Revenue for both segments is expected to surpass pre-pandemic peak levels reached in 2019 by the end of 2022.

“While the overall U.S. economy is recovering strongly, the sectors that drive equipment rental are coming along more slowly. In particular, the nonresidential construction and infrastructure sectors are still contracting and may not see growth until the end of the year. However, leading indicators, such as the Architectural Billings Index have begun to show strong improvement,” said Scott Hazelton, director, economics and country risk, IHS Markit, Andover, Mass., the economic forecasting firm that partners with ARA to provide data and analysis for the ARA Rentalytics subscription service for ARA members.

“Construction activity follows architectural design by 12 to 18 months, which suggests a strong rebound in 2022. The energy sector has also begun to recover but will improve further next year as major economies in Europe and Latin American emerge from the pandemic and air traffic returns to something approaching 2019 levels,” Hazelton said.

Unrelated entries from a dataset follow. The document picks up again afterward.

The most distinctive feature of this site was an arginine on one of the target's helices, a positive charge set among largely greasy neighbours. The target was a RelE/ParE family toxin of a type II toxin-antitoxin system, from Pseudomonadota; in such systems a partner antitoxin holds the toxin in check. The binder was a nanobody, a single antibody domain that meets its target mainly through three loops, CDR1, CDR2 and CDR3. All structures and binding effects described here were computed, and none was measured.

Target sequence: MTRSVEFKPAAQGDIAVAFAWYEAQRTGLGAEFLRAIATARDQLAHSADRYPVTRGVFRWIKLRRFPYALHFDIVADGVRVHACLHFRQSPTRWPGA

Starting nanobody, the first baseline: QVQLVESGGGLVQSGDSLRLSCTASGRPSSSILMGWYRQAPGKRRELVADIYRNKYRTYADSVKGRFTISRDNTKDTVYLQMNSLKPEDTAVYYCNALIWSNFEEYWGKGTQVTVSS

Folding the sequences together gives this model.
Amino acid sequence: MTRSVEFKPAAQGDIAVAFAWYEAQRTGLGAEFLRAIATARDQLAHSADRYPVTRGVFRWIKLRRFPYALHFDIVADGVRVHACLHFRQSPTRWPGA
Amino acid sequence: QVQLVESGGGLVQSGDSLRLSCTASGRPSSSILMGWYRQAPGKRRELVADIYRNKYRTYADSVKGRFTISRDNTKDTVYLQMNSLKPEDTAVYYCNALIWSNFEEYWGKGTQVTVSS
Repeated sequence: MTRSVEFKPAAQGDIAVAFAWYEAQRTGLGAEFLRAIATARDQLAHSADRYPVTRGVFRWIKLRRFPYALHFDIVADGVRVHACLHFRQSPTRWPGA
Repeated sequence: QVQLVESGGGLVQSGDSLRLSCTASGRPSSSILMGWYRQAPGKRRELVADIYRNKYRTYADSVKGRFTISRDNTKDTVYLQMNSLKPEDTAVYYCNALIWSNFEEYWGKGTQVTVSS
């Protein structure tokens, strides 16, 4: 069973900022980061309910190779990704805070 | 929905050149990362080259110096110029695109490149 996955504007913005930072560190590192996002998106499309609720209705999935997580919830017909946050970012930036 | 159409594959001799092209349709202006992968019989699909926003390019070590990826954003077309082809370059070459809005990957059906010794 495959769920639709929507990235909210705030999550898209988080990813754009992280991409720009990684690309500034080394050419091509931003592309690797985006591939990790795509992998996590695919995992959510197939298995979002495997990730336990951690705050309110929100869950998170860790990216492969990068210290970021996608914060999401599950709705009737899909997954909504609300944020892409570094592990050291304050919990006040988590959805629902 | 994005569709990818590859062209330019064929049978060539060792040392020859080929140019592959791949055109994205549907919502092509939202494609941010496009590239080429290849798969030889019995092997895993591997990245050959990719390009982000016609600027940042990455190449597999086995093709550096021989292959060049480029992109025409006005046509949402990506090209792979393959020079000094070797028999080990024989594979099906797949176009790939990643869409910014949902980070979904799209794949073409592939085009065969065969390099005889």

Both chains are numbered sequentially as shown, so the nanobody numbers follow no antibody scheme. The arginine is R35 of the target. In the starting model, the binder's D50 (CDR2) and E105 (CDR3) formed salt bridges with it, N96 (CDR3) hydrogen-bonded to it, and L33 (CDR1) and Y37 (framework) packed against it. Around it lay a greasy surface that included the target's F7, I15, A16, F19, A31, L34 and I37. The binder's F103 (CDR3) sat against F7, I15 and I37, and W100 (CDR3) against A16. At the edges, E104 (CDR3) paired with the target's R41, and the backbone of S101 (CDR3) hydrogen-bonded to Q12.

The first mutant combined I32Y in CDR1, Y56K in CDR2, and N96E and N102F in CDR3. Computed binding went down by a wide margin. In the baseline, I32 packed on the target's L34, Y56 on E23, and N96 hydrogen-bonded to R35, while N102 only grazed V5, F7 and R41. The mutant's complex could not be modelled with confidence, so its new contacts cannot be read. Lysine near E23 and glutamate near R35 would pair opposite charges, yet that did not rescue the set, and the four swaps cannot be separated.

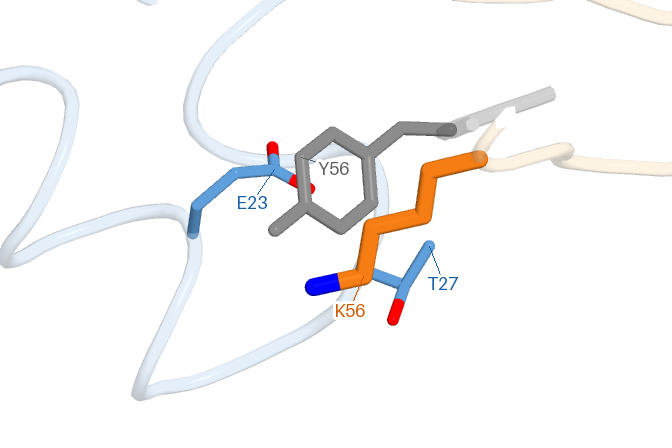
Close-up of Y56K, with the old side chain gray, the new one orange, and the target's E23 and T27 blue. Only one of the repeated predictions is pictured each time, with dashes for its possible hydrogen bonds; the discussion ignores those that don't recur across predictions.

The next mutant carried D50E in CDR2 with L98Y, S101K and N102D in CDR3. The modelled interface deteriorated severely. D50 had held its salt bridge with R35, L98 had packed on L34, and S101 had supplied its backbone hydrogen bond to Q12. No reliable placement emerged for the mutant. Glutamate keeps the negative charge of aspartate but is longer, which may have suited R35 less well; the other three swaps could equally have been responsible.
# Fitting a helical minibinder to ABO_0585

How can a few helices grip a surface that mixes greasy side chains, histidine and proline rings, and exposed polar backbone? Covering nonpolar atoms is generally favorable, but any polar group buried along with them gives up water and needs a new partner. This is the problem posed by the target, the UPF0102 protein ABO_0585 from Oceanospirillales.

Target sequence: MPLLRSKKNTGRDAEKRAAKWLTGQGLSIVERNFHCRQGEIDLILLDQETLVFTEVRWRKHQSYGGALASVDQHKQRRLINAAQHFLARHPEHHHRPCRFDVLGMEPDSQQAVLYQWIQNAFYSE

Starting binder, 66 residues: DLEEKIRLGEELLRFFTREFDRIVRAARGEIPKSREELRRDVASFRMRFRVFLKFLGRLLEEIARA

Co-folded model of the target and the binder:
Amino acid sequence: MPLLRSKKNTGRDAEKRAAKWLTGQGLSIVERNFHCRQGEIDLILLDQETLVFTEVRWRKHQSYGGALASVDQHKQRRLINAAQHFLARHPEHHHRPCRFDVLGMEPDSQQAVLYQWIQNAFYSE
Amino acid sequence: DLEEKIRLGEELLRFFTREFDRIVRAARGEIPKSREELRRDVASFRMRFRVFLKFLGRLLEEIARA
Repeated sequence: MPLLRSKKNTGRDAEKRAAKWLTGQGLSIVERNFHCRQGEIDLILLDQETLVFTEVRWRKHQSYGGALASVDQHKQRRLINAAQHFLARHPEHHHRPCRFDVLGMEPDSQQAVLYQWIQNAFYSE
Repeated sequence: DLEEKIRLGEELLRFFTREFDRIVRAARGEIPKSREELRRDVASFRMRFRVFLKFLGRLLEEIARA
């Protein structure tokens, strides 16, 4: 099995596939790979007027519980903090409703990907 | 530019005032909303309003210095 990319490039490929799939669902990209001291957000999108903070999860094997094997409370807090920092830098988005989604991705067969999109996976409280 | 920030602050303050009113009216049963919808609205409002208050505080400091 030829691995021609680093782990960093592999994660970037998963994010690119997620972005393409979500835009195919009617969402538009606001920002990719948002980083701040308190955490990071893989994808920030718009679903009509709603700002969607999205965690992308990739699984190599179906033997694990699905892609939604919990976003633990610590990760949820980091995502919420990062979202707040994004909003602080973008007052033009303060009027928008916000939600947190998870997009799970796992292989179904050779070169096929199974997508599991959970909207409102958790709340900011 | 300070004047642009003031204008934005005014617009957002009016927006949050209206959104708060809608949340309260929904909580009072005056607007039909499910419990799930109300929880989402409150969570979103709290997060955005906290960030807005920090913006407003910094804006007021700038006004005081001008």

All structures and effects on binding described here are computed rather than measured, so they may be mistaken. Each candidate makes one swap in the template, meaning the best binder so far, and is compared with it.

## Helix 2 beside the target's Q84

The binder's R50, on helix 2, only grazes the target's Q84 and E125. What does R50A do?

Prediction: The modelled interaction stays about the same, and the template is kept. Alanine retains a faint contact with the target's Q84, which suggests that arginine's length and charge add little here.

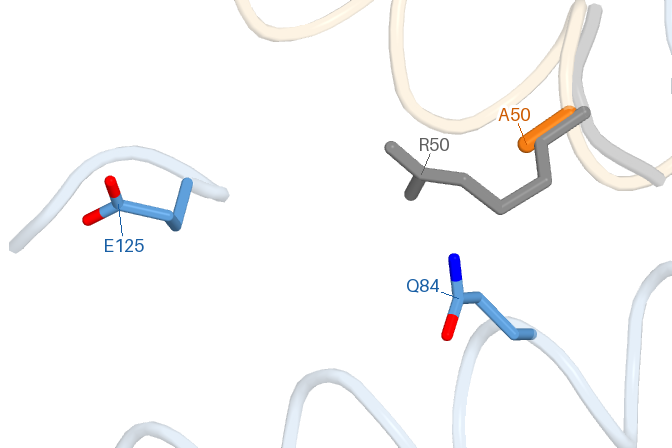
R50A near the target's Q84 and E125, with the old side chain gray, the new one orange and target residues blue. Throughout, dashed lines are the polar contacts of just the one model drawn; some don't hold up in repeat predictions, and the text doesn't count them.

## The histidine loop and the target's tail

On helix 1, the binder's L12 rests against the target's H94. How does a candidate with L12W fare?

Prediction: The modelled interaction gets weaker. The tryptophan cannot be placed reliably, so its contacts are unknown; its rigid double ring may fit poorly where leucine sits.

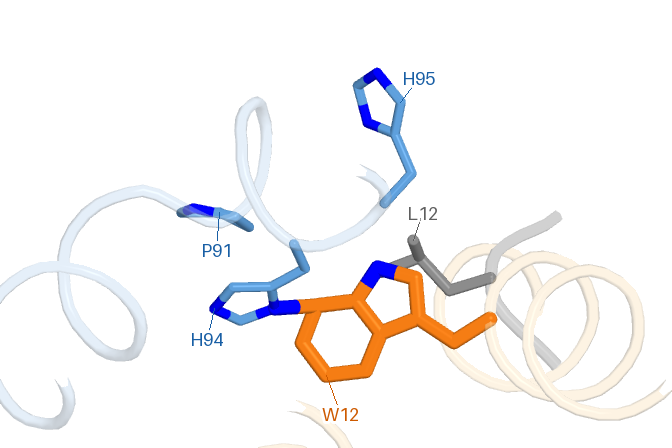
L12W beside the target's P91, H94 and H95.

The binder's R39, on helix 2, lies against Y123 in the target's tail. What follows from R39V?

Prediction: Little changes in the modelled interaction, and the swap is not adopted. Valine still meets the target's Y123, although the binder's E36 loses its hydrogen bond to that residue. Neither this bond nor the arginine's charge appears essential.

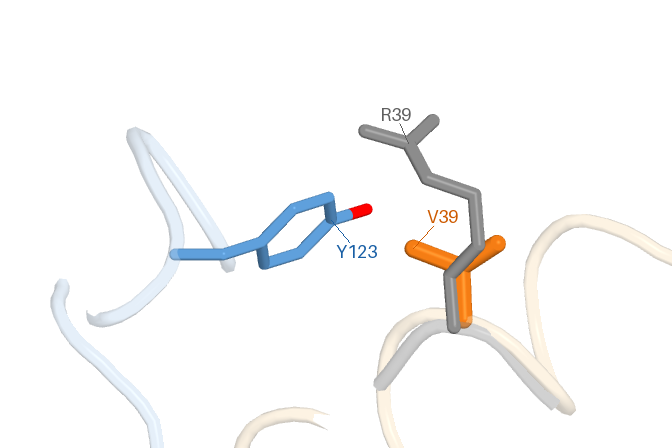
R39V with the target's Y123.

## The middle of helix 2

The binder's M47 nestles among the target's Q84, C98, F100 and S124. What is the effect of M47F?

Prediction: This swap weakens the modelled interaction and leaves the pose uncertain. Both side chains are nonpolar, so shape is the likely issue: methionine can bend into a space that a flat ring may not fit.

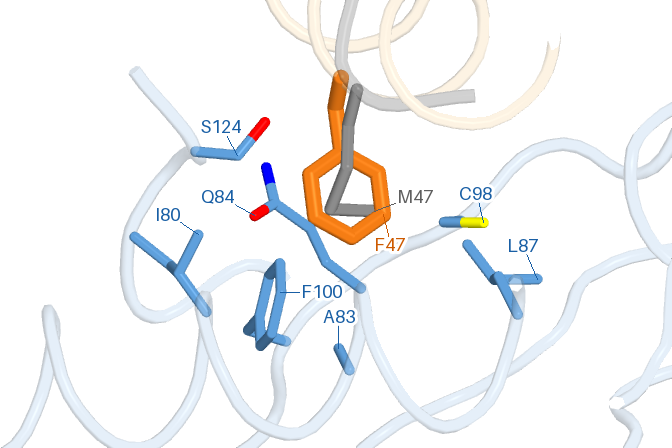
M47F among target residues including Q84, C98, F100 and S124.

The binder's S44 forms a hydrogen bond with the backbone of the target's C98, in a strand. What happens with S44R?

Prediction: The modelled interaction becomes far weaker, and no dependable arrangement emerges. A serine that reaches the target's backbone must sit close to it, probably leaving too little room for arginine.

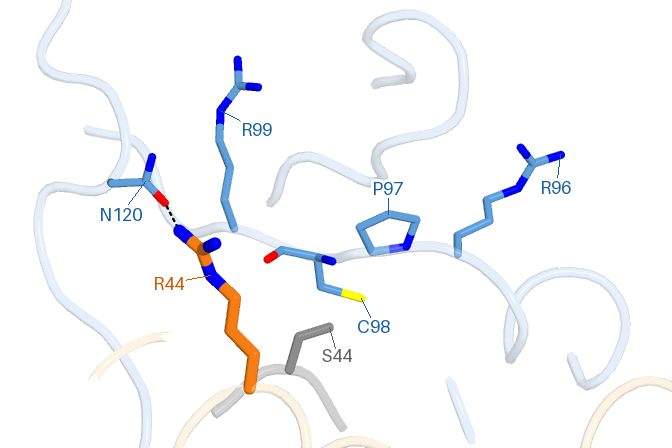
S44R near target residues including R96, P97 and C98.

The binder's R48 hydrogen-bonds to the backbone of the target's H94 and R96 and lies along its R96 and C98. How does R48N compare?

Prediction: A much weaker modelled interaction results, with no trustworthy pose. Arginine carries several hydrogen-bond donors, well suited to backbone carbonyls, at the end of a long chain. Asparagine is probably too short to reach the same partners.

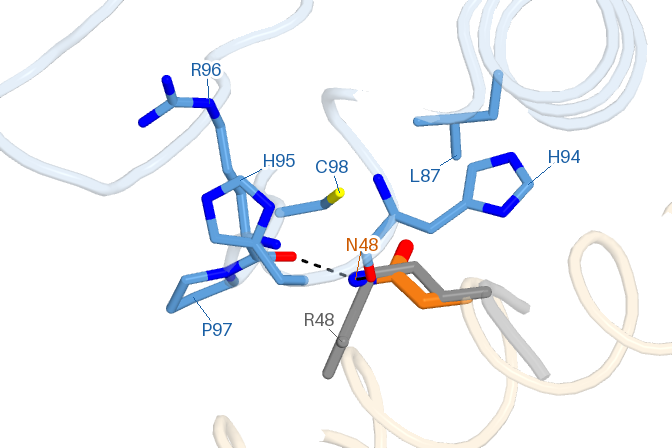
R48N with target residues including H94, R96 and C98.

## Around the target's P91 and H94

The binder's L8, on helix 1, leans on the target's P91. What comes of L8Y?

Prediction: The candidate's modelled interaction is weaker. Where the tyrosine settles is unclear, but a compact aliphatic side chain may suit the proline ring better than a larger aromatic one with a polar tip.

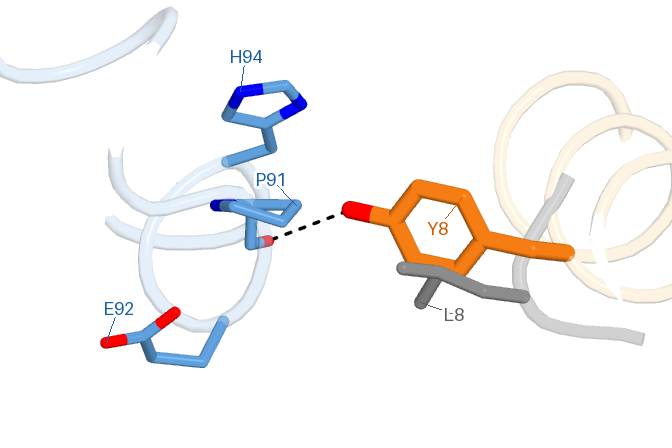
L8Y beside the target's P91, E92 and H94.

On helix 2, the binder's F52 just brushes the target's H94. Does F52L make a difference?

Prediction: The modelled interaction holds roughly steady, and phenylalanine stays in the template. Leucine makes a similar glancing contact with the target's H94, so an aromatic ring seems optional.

“Further stimulus via an expanded infrastructure bill could push growth higher. The key takeaway is that we expect equipment rental revenue to recover to 2019 levels in 2022; it is a multi-year event, with the strongest recovery expected in 2022,” he said.

The forecast for Canada calls for double-digit equipment rental revenue growth for both the construction/industrial (11 percent) and general tool (13 percent) segments in 2021 to reach a combined total of $3.98 billion.

Canada’s equipment rental revenue for the two segments also is expected to grow between 5 and 8 percent in 2022 to reach $4.29 billion, surpassing the previous peak revenue of $4.04 billion in 2018. Growth is expected to slow down to 2 to 3 percent in the next years of the forecast to reach $4.73 billion in 2025.